(Records supplied)
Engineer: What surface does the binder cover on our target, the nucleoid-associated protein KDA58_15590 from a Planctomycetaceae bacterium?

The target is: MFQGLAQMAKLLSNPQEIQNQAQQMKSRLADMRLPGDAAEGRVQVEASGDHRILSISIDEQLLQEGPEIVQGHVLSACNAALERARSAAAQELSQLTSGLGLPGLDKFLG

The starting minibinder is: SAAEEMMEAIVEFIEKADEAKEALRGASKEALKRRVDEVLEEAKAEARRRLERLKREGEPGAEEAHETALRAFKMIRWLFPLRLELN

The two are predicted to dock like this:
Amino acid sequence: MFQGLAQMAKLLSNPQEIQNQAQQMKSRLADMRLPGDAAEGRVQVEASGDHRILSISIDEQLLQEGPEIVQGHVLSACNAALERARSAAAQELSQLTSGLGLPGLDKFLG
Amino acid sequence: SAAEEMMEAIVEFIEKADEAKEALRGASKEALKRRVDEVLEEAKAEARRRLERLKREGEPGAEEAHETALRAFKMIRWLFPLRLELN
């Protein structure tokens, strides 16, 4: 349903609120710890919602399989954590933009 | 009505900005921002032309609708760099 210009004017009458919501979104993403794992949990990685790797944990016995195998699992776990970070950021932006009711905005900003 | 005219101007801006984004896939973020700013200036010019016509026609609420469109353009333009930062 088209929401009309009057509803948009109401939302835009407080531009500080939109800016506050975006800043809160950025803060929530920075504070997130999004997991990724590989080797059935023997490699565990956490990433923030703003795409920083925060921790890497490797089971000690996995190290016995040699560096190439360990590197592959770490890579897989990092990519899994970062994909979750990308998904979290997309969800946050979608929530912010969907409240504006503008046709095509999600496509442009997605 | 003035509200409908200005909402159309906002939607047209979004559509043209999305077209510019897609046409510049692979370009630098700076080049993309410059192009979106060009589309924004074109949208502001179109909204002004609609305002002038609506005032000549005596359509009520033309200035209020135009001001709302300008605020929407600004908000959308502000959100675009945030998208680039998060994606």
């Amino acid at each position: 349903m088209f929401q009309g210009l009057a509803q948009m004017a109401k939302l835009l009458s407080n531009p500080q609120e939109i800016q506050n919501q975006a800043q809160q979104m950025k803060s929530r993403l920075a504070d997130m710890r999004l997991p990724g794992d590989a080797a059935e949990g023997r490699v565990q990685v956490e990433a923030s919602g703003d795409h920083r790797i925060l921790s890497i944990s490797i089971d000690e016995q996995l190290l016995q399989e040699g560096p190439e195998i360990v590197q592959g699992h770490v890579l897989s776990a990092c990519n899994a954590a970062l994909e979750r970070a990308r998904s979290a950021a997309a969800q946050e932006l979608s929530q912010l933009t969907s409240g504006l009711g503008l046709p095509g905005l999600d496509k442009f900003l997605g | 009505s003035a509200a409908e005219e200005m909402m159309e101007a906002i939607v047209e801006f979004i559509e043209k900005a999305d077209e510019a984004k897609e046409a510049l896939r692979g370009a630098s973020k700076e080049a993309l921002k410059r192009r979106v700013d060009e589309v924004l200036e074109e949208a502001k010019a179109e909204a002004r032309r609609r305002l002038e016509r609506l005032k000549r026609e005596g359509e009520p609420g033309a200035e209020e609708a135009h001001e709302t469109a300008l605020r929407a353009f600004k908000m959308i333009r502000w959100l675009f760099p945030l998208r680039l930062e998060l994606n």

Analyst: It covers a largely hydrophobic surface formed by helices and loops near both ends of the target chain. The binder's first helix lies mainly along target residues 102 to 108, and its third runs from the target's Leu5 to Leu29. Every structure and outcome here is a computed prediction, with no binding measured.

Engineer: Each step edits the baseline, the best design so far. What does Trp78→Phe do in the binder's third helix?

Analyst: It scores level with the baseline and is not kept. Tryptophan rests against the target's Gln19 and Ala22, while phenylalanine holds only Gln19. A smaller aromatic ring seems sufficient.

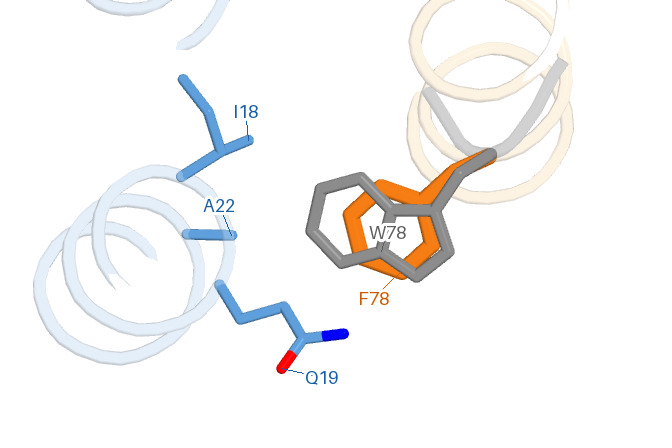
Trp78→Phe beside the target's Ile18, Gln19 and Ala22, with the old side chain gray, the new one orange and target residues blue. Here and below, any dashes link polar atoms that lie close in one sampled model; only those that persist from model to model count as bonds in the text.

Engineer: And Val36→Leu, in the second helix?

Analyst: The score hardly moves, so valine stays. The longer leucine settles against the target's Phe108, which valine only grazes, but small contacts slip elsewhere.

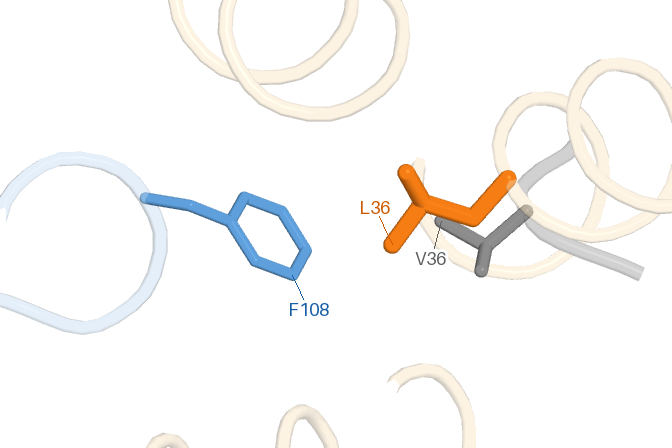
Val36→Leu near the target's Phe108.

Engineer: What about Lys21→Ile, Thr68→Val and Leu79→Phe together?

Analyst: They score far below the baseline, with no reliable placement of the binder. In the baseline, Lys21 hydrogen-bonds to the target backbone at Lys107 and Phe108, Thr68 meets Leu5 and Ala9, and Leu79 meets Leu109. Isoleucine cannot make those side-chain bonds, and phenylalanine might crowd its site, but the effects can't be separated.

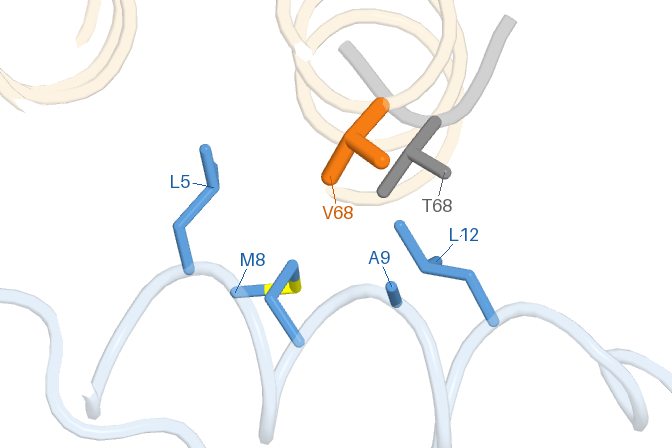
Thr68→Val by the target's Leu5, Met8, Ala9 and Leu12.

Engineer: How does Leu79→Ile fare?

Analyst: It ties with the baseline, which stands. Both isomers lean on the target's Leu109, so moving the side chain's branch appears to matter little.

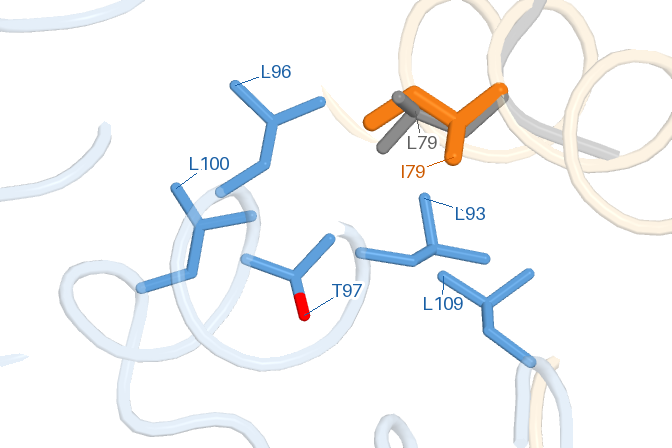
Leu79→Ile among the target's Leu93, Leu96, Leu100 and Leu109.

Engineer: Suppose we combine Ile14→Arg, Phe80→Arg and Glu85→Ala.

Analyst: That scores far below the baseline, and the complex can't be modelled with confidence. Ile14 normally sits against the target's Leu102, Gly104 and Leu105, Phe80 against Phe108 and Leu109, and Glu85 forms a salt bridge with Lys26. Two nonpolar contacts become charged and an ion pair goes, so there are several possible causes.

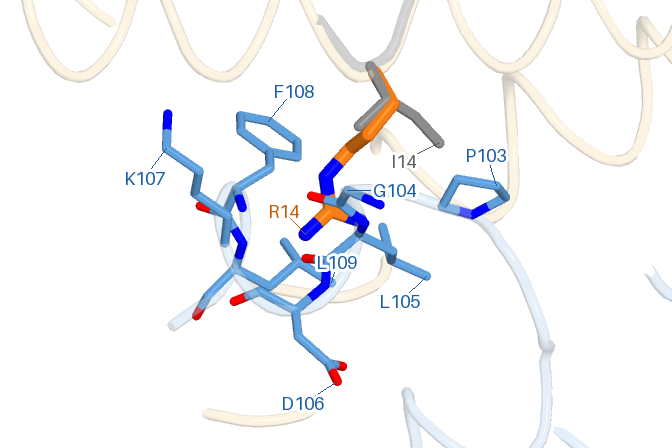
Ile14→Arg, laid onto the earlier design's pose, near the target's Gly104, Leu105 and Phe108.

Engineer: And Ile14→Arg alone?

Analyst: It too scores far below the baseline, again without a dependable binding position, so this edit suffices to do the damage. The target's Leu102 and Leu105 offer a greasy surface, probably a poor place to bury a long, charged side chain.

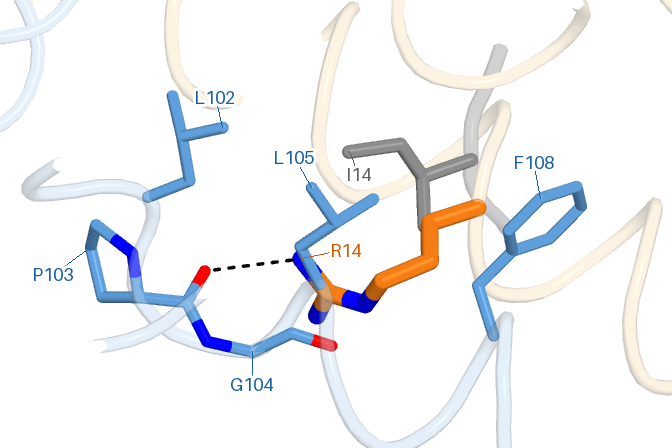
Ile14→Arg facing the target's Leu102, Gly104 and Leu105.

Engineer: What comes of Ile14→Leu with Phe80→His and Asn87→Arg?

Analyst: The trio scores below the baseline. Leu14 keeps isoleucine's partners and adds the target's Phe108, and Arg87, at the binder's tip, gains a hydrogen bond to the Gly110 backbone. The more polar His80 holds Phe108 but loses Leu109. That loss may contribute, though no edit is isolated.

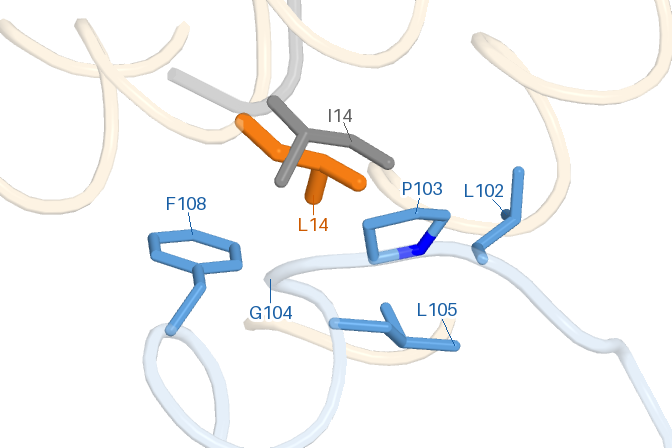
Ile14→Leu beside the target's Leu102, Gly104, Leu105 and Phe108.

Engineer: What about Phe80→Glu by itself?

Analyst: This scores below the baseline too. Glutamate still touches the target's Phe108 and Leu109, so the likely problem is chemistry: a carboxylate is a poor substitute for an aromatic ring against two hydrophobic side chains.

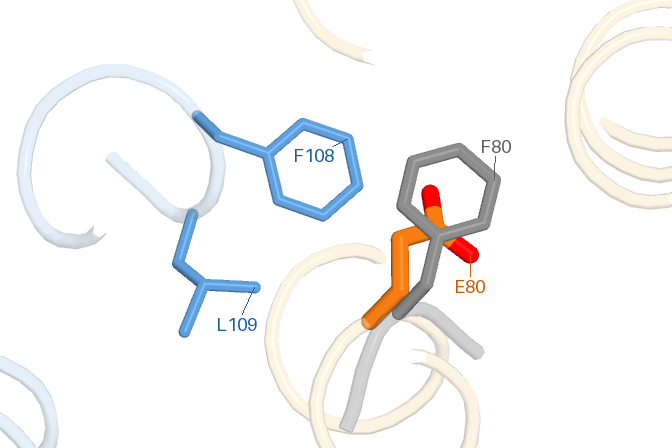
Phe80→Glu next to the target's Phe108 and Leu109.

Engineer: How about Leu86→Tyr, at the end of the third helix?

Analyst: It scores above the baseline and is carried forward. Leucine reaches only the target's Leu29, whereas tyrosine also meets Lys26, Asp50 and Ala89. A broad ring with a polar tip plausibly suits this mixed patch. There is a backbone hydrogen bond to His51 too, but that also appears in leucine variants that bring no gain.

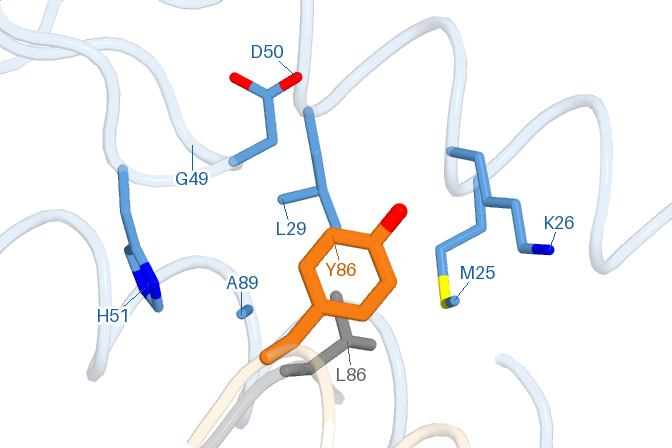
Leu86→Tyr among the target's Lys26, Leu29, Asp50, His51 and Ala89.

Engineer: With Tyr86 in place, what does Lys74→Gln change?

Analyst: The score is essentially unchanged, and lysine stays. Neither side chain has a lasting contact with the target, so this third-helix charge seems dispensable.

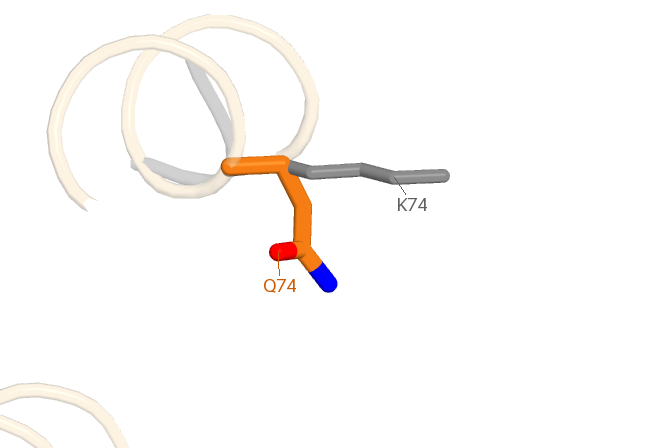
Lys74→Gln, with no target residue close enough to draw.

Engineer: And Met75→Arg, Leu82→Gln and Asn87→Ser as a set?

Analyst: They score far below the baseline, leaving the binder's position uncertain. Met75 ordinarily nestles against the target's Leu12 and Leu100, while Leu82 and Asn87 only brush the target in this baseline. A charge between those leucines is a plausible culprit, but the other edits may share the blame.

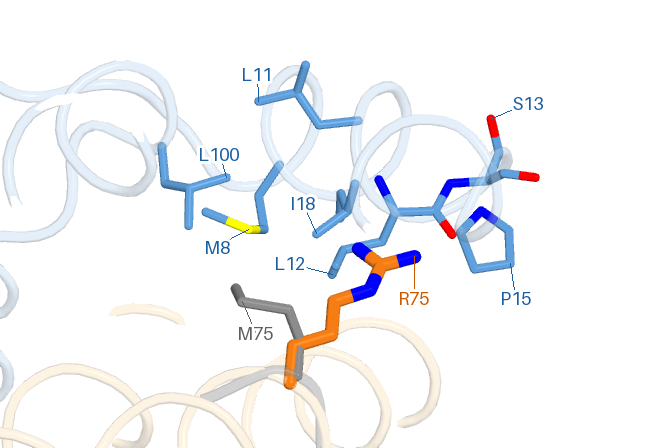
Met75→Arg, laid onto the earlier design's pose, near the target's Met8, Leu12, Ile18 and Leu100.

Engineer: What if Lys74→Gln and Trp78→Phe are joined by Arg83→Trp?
(End Records supplied)
Look above for the line with "Phe80→Glu next to", then give again exactly every line from there through the line with "Engineer: And Met75→Arg, Leu82→Gln", skipping the pictures.

Phe80→Glu next to the target's Phe108 and Leu109.

Engineer: How about Leu86→Tyr, at the end of the third helix?

Analyst: It scores above the baseline and is carried forward. Leucine reaches only the target's Leu29, whereas tyrosine also meets Lys26, Asp50 and Ala89. A broad ring with a polar tip plausibly suits this mixed patch. There is a backbone hydrogen bond to His51 too, but that also appears in leucine variants that bring no gain.

Leu86→Tyr among the target's Lys26, Leu29, Asp50, His51 and Ala89.

Engineer: With Tyr86 in place, what does Lys74→Gln change?

Analyst: The score is essentially unchanged, and lysine stays. Neither side chain has a lasting contact with the target, so this third-helix charge seems dispensable.

Lys74→Gln, with no target residue close enough to draw.

Engineer: And Met75→Arg, Leu82→Gln and Asn87→Ser as a set?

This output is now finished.